What I also noticed about the children was their good manners. They always said “suwasdee-ka” or “kop-koon-ka” (“hello” and “thank you”). Those children whose parents could afford it bought uniforms. Some children were boarders, others walked miles to get to school each day.
What about infection control in this environment? Well, the CDC and OSHA do not approve of bare feet, but Buddhist tradition requires that out of respect, shoes be removed before entering a building or home. Some of us wore socks. What about dogs? Both dogs and cats came and went from our “clinic” area at will. Children peered into open windows to watch their classmates being treated.
The view was outstanding. While waiting for a patient to be seated or a chair to be wiped, I stared at the mountains, wild poinsettias, and bougainvillea. It was like no hygiene room I have ever worked in, or will ever work in again!

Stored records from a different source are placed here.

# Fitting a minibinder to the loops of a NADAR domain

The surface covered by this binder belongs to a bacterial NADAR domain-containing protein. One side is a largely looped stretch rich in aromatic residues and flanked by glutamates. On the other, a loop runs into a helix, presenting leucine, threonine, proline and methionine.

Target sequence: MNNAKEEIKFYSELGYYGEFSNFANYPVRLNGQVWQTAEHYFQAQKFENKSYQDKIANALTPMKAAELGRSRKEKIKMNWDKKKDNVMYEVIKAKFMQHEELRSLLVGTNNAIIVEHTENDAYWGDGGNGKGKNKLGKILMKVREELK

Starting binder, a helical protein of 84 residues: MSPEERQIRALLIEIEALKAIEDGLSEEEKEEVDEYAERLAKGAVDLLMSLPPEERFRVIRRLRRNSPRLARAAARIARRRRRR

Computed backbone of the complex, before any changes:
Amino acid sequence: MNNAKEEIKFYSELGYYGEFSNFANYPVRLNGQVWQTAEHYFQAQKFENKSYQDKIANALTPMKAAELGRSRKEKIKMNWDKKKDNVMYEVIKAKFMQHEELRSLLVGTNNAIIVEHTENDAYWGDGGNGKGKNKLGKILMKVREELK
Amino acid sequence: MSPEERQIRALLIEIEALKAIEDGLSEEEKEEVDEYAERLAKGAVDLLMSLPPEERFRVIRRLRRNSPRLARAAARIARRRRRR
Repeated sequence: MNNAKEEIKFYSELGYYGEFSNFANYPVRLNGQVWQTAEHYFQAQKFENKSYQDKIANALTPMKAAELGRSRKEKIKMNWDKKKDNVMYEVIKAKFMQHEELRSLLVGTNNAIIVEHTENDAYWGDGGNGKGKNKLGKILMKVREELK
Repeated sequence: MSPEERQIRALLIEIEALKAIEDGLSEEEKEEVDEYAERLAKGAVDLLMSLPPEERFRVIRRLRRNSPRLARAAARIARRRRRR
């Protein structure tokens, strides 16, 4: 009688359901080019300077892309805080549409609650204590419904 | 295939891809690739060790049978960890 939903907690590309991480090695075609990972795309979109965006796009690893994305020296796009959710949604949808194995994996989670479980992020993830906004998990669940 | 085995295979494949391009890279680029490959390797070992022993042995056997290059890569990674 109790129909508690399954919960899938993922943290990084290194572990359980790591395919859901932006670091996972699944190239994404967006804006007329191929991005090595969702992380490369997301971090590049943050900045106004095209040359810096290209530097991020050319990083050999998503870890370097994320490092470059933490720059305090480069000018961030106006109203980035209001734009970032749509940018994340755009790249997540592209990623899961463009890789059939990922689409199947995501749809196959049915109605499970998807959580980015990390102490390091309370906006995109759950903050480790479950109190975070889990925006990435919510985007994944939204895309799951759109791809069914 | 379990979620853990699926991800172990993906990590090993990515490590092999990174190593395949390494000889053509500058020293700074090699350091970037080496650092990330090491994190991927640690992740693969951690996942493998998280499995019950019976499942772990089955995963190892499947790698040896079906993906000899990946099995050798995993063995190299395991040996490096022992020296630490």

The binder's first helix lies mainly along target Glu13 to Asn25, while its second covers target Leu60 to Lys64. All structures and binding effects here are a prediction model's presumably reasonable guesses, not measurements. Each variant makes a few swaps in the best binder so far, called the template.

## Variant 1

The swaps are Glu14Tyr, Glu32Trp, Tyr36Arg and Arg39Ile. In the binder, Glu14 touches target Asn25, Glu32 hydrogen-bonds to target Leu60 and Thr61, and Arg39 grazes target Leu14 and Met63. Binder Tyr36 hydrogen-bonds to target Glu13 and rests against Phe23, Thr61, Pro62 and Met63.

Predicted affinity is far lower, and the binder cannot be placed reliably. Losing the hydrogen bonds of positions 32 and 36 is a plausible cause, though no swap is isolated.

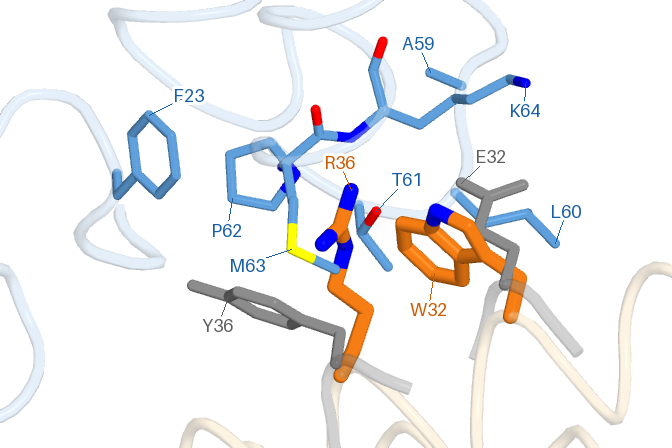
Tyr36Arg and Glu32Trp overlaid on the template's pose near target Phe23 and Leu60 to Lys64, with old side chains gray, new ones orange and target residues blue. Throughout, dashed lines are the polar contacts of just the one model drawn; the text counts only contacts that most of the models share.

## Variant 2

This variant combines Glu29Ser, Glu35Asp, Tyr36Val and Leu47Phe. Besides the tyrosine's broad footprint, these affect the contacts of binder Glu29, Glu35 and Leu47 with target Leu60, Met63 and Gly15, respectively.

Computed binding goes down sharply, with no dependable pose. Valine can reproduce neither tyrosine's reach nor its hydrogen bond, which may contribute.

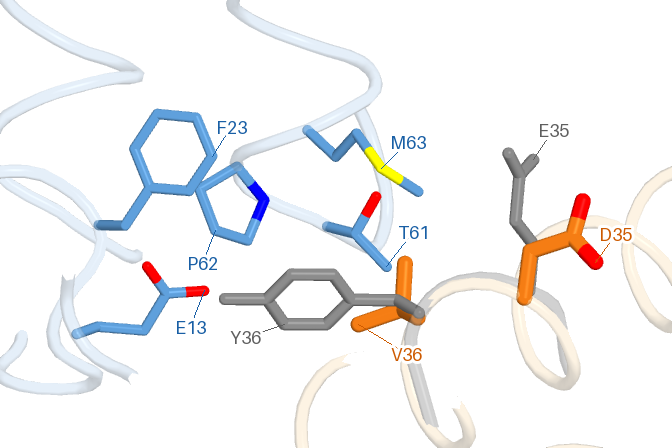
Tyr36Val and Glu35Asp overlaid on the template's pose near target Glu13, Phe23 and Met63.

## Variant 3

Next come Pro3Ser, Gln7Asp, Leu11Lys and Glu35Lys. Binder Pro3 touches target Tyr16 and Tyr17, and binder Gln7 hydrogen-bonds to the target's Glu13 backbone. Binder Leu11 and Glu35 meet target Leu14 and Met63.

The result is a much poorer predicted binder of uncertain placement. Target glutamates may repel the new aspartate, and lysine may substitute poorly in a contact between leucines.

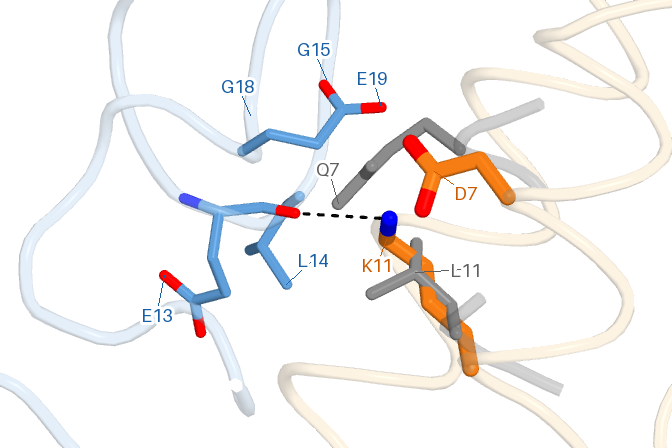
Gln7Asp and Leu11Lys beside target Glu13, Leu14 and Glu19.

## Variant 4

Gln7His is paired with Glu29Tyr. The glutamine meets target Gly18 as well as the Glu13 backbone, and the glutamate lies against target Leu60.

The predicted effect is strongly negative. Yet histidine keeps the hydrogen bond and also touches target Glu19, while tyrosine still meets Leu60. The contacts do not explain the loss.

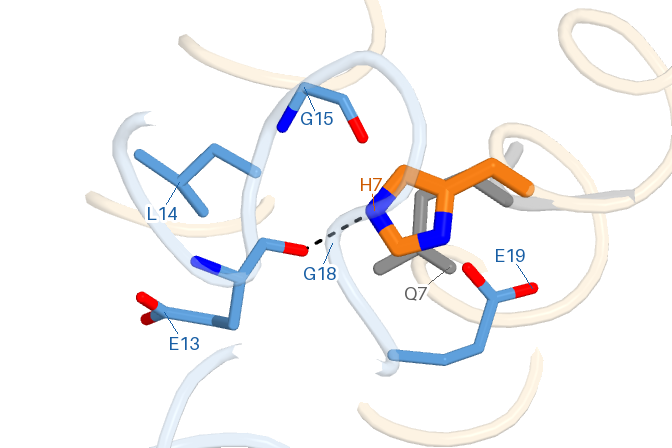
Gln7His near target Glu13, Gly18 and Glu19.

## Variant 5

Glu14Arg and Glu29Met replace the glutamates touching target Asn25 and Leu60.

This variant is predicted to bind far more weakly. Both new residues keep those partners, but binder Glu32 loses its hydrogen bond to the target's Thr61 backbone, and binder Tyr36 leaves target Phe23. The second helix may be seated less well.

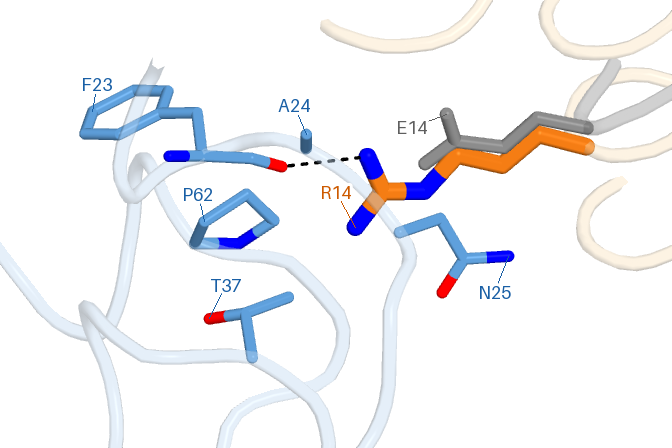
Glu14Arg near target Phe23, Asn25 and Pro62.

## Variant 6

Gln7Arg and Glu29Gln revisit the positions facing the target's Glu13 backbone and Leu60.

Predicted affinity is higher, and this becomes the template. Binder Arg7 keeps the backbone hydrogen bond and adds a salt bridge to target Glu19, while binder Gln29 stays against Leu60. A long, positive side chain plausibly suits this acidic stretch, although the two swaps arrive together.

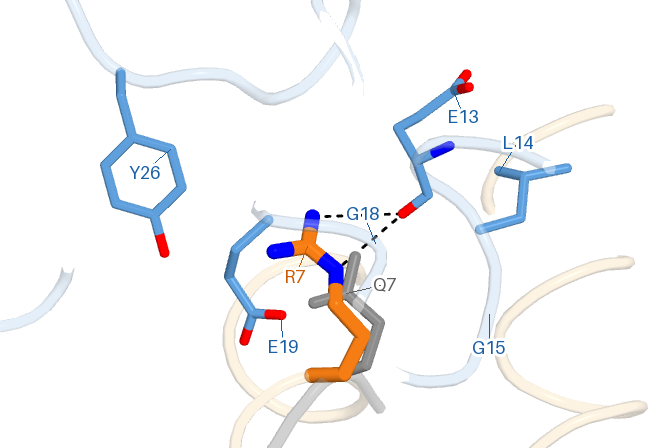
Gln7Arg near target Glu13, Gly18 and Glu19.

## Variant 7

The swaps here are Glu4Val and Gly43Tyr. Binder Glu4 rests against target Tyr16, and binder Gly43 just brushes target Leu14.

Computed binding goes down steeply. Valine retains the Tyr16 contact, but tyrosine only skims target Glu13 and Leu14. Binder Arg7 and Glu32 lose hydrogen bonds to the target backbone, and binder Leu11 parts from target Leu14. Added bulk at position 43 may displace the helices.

The dental team was able to provide care to about 30 patients each day. I left wishing I could have done more. Considering that Thailand’s public health system has one dentist per 15,000 people, I know we accomplished something. One group of students had not seen a dentist in nearly 10 years! They had many “bombed out” teeth, cavities, and need for extractions. I felt that home care education for the teachers and parents would have great results. Instead, the teachers at our last stop were trying to teach the families that they should not sacrifice black dogs to the spirits. Teaching the ill effects of sugar? The least of their problems!
When we completed our treatments for the day, we held a thank-you ceremony with gifts and photos, and gave every student a toothbrush and sticker. Many of our supplies came with us from the U.S., and the stickers became extremely popular facial decoration. After we said our final goodbyes, we made the trip back down the mountains.
I am extremely grateful to have had the opportunity to be part of “Smile on Wings: Giving help, giving hope.” I received far more than I gave in terms of the people, their culture, and the experience.
But this is always true of volunteer work, isn’t it? I am truly honored that Dr. Bunnag felt I was up to the demands of such a mission, as this is not an experience for everyone. However, if you have the desire to help people in need, every community has programs that need volunteers. I just wanted to go where few blondes have ever gone before!
After our clinical work, I traveled for an additional eight days to Chiangmai, Bangkok, and Phuket. The people were friendly, the food delicious and inexpensive, and the shopping, well, I purchased 20 pashmina shawls to share with my family and friends!
I traveled to Phuket by myself - quite a bit “pooped” after 25 hours of air travel a week earlier from Washington, D.C., a difficult case of jet lag, four days of work which included four hours per day of travel time to clinic sites on very bumpy roads, and a nonstop, but well-prepared sight seeing extravaganza.
Upon arriving in Phuket, which is rather a large area, I decided that I did not want to remember my trip to Thailand in that way - that being the tsunami devastation.
The Thai area affected by the tsunami was rather small. The tourists had returned and building projects flourished. I chose to relax for the 2½ days that I had in Phuket.
However, upon walking the beach at 7:30 in the morning with virtually few other people in sight, I was overwhelmed by the beauty, peacefulness of the area, and the ice-rink flatness of the water. It struck me how truly frightening it must have been to see a wave of such size. It was one of those moments when I counted my blessings and sent out my prayers.